Required action —
Every line containing the string "variant" should be returned from the records.

Dataset excerpts
-- -- --

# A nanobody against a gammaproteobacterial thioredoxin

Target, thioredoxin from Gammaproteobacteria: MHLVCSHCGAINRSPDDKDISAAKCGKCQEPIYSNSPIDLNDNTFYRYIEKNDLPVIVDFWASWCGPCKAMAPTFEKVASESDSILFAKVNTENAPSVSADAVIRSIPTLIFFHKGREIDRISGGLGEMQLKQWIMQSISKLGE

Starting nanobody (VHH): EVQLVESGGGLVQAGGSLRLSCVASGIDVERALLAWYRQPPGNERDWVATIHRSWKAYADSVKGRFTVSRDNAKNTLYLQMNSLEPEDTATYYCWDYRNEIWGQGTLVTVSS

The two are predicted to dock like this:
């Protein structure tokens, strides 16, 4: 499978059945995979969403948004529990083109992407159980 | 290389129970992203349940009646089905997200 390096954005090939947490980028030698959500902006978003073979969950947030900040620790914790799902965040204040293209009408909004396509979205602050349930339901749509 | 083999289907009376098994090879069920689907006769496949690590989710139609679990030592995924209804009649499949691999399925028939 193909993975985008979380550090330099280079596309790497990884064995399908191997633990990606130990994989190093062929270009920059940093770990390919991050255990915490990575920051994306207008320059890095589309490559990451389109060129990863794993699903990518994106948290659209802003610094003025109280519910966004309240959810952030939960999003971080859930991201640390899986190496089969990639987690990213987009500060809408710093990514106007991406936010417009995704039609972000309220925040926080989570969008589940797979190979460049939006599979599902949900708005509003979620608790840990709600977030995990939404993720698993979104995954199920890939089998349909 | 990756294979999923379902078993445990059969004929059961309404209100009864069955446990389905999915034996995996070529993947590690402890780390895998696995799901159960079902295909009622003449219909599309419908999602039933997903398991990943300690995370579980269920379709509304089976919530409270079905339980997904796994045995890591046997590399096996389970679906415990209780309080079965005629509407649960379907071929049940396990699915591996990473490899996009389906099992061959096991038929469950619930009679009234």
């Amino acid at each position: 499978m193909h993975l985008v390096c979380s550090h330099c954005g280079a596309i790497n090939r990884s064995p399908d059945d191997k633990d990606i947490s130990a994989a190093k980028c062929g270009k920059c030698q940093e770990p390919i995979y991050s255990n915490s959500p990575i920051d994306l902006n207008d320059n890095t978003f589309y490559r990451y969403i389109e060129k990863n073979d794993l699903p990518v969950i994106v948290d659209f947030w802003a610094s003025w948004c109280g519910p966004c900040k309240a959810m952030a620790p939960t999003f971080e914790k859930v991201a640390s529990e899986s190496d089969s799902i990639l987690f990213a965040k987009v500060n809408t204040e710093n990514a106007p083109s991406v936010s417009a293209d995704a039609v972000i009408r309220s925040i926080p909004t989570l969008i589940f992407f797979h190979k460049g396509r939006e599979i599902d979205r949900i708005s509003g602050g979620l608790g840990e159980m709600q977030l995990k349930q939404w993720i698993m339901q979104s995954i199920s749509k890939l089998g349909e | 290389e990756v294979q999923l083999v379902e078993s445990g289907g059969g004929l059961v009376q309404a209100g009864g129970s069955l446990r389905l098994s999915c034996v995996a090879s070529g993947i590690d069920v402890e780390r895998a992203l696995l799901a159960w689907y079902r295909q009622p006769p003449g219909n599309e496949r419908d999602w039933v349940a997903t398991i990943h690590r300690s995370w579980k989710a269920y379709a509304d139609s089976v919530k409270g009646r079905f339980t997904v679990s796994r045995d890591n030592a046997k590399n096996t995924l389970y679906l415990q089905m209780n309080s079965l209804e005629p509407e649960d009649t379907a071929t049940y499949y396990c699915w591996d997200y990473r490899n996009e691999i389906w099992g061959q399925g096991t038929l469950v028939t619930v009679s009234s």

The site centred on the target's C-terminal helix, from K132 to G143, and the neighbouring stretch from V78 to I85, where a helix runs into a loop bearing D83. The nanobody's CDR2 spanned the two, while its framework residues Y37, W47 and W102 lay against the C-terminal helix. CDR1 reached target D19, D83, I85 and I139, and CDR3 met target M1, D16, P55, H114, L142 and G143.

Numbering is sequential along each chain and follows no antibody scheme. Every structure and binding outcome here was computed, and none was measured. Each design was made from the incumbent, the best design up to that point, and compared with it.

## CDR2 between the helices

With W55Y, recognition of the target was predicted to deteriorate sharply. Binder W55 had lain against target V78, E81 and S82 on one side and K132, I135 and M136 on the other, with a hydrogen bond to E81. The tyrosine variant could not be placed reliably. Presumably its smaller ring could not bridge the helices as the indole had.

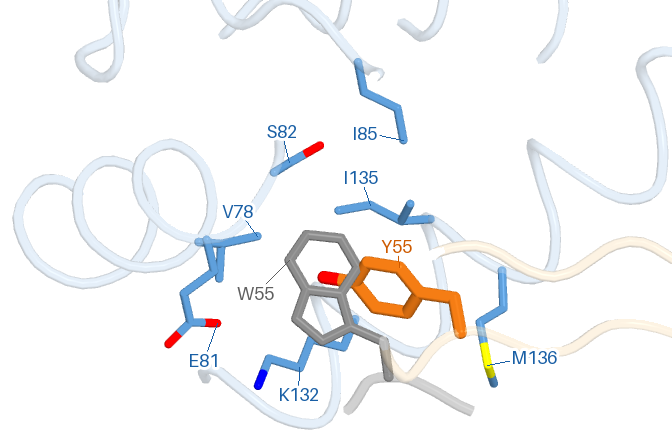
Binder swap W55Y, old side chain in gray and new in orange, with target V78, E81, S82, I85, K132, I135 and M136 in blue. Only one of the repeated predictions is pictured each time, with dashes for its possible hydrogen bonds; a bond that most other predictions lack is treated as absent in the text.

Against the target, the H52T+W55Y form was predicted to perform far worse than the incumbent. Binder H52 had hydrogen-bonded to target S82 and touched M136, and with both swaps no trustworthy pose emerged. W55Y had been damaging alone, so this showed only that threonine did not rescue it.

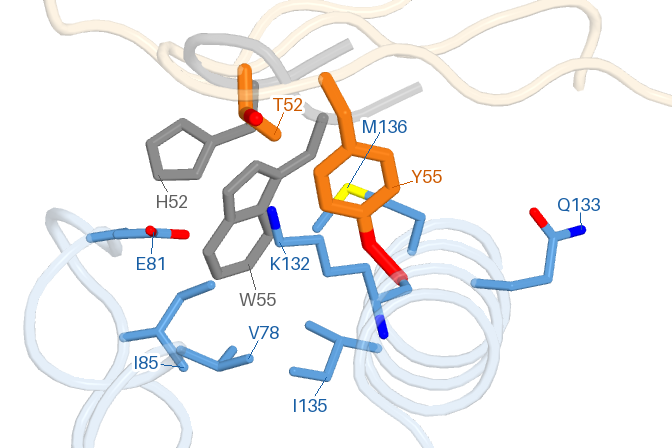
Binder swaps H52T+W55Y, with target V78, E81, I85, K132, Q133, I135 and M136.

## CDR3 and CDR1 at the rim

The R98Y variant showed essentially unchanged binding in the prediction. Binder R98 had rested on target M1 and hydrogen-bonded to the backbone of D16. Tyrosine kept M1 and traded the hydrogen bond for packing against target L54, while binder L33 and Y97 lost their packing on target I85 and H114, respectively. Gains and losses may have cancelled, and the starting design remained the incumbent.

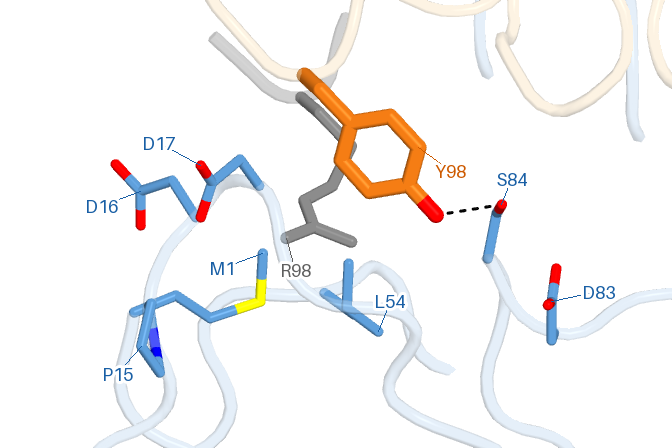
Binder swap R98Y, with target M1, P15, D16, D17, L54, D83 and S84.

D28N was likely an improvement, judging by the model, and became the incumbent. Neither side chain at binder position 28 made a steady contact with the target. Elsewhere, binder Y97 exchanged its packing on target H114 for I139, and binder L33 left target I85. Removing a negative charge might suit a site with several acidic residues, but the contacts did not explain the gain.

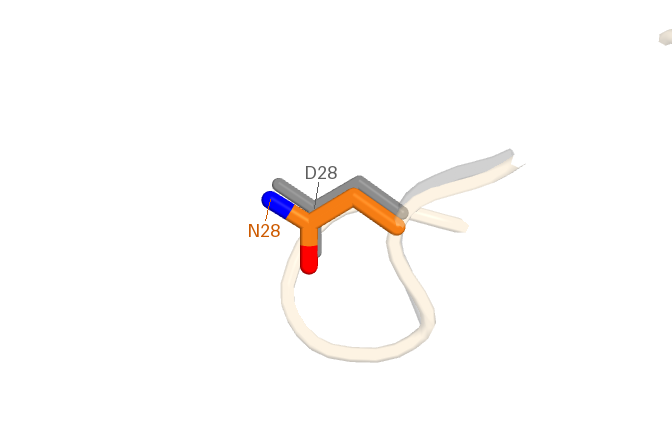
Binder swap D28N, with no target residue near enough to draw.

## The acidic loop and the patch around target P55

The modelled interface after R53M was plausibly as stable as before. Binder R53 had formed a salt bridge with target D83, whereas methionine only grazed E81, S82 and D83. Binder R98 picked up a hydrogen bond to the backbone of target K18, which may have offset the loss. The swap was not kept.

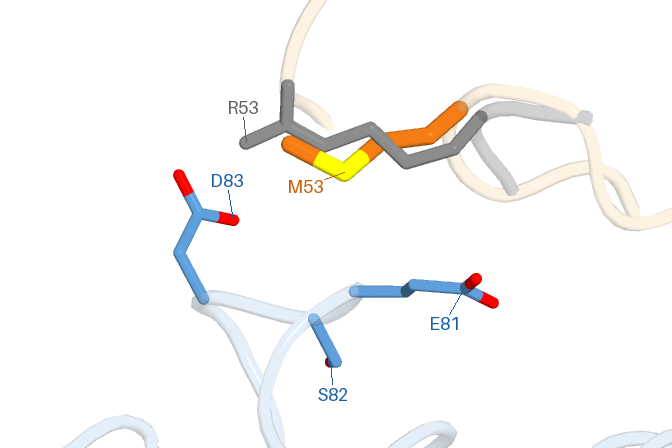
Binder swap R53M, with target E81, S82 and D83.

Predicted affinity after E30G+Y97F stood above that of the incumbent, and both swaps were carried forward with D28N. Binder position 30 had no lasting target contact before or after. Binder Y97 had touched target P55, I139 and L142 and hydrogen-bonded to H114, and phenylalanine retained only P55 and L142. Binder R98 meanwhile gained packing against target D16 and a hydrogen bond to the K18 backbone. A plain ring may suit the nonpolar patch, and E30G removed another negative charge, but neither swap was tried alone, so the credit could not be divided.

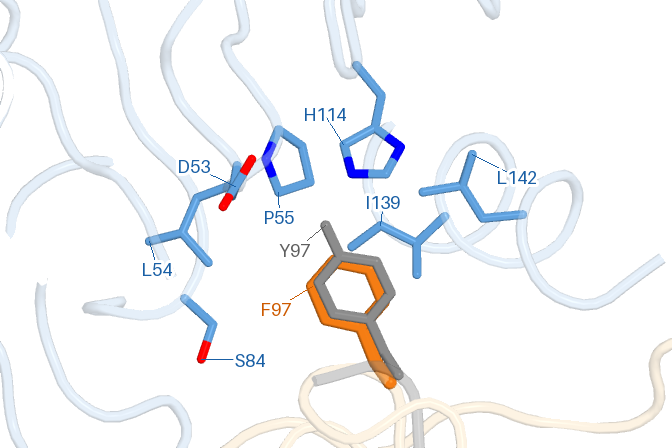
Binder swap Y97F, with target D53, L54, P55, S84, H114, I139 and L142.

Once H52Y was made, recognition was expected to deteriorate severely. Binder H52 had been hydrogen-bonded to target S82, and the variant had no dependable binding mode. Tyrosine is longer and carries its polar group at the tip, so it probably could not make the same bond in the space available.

-- -- --

Response to this task —
With W55Y, recognition of the target was predicted to deteriorate sharply. Binder W55 had lain against target V78, E81 and S82 on one side and K132, I135 and M136 on the other, with a hydrogen bond to E81. The tyrosine variant could not be placed reliably. Presumably its smaller ring could not bridge the helices as the indole had.
The R98Y variant showed essentially unchanged binding in the prediction. Binder R98 had rested on target M1 and hydrogen-bonded to the backbone of D16. Tyrosine kept M1 and traded the hydrogen bond for packing against target L54, while binder L33 and Y97 lost their packing on target I85 and H114, respectively. Gains and losses may have cancelled, and the starting design remained the incumbent.
Once H52Y was made, recognition was expected to deteriorate severely. Binder H52 had been hydrogen-bonded to target S82, and the variant had no dependable binding mode. Tyrosine is longer and carries its polar group at the tip, so it probably could not make the same bond in the space available.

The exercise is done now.